### [Goal of the exercise]
From the line with "Scientist: Building on that, L27F?" through the line with "The target was", inclusive, return each line of the data below exactly and leave the rest out.

============

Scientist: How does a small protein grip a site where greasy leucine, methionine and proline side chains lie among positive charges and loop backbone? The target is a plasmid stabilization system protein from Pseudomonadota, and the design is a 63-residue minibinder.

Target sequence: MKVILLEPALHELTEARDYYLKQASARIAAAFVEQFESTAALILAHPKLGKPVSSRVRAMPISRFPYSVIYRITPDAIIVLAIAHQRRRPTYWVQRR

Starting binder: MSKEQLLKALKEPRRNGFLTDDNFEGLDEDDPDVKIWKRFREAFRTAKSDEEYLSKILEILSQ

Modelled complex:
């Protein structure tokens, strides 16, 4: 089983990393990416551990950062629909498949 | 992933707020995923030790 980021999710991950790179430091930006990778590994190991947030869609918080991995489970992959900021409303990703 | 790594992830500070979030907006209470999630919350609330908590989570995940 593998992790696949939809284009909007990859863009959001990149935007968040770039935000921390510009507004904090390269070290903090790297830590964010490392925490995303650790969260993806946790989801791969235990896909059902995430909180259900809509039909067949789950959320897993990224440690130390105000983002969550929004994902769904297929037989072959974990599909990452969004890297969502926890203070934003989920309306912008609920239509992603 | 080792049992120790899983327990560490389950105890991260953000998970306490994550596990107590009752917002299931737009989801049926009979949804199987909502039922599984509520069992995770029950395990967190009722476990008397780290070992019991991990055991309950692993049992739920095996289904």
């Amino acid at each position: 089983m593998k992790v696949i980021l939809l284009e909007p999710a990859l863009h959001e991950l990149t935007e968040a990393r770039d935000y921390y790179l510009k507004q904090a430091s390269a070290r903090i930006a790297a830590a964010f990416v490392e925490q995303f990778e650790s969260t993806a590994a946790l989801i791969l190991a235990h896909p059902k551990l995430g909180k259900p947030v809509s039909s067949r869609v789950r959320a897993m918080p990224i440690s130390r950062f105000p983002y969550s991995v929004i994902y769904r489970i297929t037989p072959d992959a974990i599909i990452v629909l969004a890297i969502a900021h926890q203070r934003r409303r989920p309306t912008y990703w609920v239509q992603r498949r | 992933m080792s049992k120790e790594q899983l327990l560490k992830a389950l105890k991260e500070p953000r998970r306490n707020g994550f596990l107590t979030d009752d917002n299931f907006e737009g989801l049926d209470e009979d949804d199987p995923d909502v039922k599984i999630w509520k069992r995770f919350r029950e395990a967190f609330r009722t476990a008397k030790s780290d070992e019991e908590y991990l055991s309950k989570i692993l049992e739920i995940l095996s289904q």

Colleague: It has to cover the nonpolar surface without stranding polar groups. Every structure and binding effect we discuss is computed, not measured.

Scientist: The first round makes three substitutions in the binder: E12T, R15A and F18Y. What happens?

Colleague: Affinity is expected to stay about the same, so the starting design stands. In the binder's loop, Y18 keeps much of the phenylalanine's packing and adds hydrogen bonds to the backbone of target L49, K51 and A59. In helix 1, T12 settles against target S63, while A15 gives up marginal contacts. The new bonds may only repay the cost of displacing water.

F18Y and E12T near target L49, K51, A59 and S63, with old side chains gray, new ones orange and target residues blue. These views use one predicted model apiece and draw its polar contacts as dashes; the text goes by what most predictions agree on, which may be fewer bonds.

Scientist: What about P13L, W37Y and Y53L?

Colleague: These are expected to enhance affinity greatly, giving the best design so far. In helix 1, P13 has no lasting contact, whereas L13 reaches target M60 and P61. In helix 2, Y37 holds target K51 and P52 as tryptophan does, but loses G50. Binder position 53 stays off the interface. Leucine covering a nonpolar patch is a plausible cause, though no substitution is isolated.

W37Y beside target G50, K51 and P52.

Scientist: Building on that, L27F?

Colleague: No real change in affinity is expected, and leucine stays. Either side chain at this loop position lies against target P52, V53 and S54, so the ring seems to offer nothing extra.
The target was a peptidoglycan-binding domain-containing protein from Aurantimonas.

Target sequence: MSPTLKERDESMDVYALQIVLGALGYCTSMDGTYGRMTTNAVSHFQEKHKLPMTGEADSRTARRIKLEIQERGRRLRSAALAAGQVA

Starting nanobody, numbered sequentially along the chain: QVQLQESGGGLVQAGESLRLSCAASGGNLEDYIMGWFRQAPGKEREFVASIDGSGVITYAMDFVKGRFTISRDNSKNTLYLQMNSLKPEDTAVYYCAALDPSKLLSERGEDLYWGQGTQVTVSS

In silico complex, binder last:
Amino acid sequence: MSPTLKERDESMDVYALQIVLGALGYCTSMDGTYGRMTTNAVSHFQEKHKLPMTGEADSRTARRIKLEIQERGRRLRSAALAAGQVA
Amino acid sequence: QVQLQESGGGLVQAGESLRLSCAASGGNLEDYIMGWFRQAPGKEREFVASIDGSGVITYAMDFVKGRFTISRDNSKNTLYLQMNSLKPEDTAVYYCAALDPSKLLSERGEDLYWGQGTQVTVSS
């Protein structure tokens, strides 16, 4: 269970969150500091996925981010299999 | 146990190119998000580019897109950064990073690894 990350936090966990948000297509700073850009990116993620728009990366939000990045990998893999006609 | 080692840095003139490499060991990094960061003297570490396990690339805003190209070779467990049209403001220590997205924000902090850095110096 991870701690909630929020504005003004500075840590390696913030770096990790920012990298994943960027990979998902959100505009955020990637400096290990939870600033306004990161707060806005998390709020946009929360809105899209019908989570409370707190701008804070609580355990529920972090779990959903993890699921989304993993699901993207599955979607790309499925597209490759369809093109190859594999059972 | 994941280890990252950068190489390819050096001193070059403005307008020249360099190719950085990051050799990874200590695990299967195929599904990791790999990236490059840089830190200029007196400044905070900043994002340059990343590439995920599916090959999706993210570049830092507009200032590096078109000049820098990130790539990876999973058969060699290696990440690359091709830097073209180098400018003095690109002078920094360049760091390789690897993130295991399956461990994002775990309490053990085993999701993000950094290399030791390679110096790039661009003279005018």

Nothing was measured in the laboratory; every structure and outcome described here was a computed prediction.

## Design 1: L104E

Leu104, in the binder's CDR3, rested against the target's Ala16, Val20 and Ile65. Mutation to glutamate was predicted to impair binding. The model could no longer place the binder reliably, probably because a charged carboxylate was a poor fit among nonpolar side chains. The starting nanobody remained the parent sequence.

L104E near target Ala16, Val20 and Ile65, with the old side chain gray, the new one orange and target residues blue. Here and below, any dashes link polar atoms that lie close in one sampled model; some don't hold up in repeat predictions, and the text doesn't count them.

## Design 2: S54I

============

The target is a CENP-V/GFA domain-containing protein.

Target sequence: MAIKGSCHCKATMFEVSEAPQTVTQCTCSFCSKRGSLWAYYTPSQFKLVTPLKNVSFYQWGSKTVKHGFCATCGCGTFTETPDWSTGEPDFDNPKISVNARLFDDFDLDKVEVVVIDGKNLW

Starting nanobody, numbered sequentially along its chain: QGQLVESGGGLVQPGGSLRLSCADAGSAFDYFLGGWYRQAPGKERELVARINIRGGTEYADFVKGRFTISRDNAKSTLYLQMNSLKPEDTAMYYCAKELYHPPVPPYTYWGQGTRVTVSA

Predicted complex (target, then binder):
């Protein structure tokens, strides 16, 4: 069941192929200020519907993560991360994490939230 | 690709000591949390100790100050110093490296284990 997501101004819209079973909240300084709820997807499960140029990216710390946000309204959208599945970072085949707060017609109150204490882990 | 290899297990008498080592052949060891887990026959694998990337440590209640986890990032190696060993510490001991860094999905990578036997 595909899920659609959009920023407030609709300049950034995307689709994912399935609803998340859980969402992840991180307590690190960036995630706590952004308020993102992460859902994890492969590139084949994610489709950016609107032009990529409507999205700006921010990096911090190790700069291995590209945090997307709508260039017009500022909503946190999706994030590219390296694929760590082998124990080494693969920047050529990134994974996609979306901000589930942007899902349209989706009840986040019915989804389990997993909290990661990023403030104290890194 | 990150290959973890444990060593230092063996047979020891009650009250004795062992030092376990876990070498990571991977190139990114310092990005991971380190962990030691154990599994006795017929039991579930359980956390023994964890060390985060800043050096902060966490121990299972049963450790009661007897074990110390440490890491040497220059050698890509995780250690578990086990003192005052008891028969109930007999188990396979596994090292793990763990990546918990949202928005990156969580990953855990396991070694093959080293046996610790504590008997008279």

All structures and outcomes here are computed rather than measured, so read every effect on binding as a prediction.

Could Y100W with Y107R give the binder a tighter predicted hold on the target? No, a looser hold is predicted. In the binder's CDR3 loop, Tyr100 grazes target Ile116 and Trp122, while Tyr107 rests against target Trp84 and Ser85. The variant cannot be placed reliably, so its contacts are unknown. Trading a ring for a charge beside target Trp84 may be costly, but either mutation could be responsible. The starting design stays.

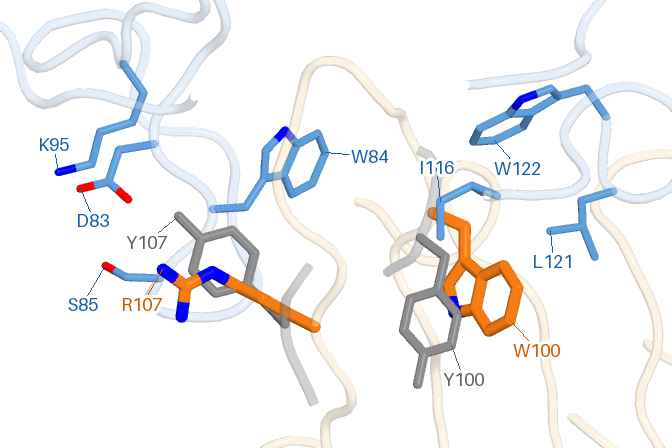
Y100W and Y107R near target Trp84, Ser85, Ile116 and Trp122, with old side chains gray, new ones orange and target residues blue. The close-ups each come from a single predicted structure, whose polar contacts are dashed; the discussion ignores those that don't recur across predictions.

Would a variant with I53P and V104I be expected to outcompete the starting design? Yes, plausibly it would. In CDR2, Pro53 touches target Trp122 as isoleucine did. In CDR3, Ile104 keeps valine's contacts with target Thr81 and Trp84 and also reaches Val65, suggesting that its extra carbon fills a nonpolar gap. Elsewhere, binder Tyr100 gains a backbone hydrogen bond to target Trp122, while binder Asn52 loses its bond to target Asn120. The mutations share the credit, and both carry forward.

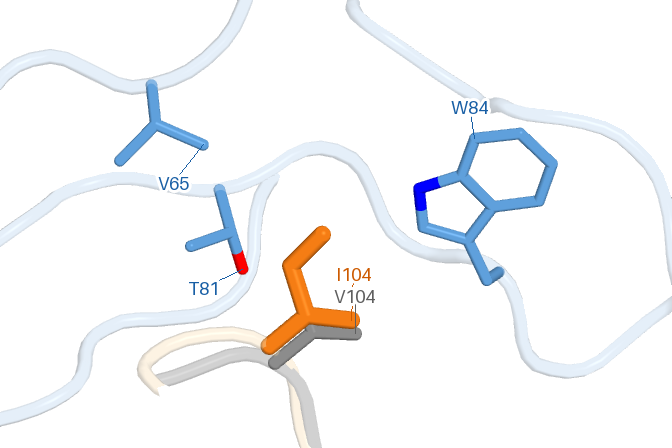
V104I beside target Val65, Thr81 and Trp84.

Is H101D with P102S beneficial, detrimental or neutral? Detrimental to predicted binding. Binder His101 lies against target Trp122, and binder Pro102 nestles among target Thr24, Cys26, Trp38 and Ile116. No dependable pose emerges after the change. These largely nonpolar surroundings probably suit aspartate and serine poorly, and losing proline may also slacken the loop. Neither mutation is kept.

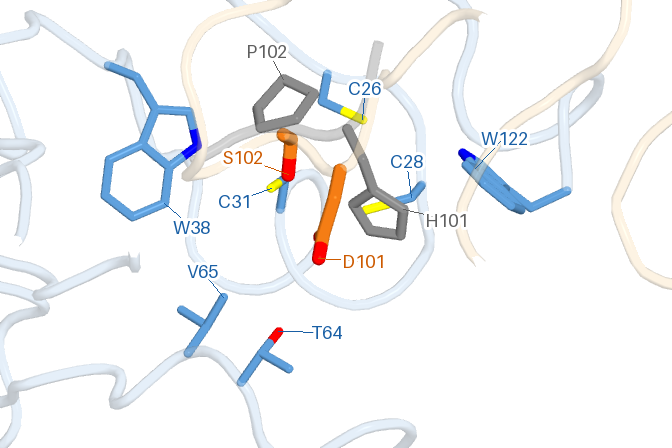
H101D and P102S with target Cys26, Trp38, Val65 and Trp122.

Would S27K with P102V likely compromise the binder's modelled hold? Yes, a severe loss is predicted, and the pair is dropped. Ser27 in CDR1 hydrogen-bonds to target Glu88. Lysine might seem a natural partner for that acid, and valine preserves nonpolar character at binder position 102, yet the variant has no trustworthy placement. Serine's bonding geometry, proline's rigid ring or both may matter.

============

### [Solution to this exercise]
Scientist: Building on that, L27F?

Colleague: No real change in affinity is expected, and leucine stays. Either side chain at this loop position lies against target P52, V53 and S54, so the ring seems to offer nothing extra.
The target was a peptidoglycan-binding domain-containing protein from Aurantimonas.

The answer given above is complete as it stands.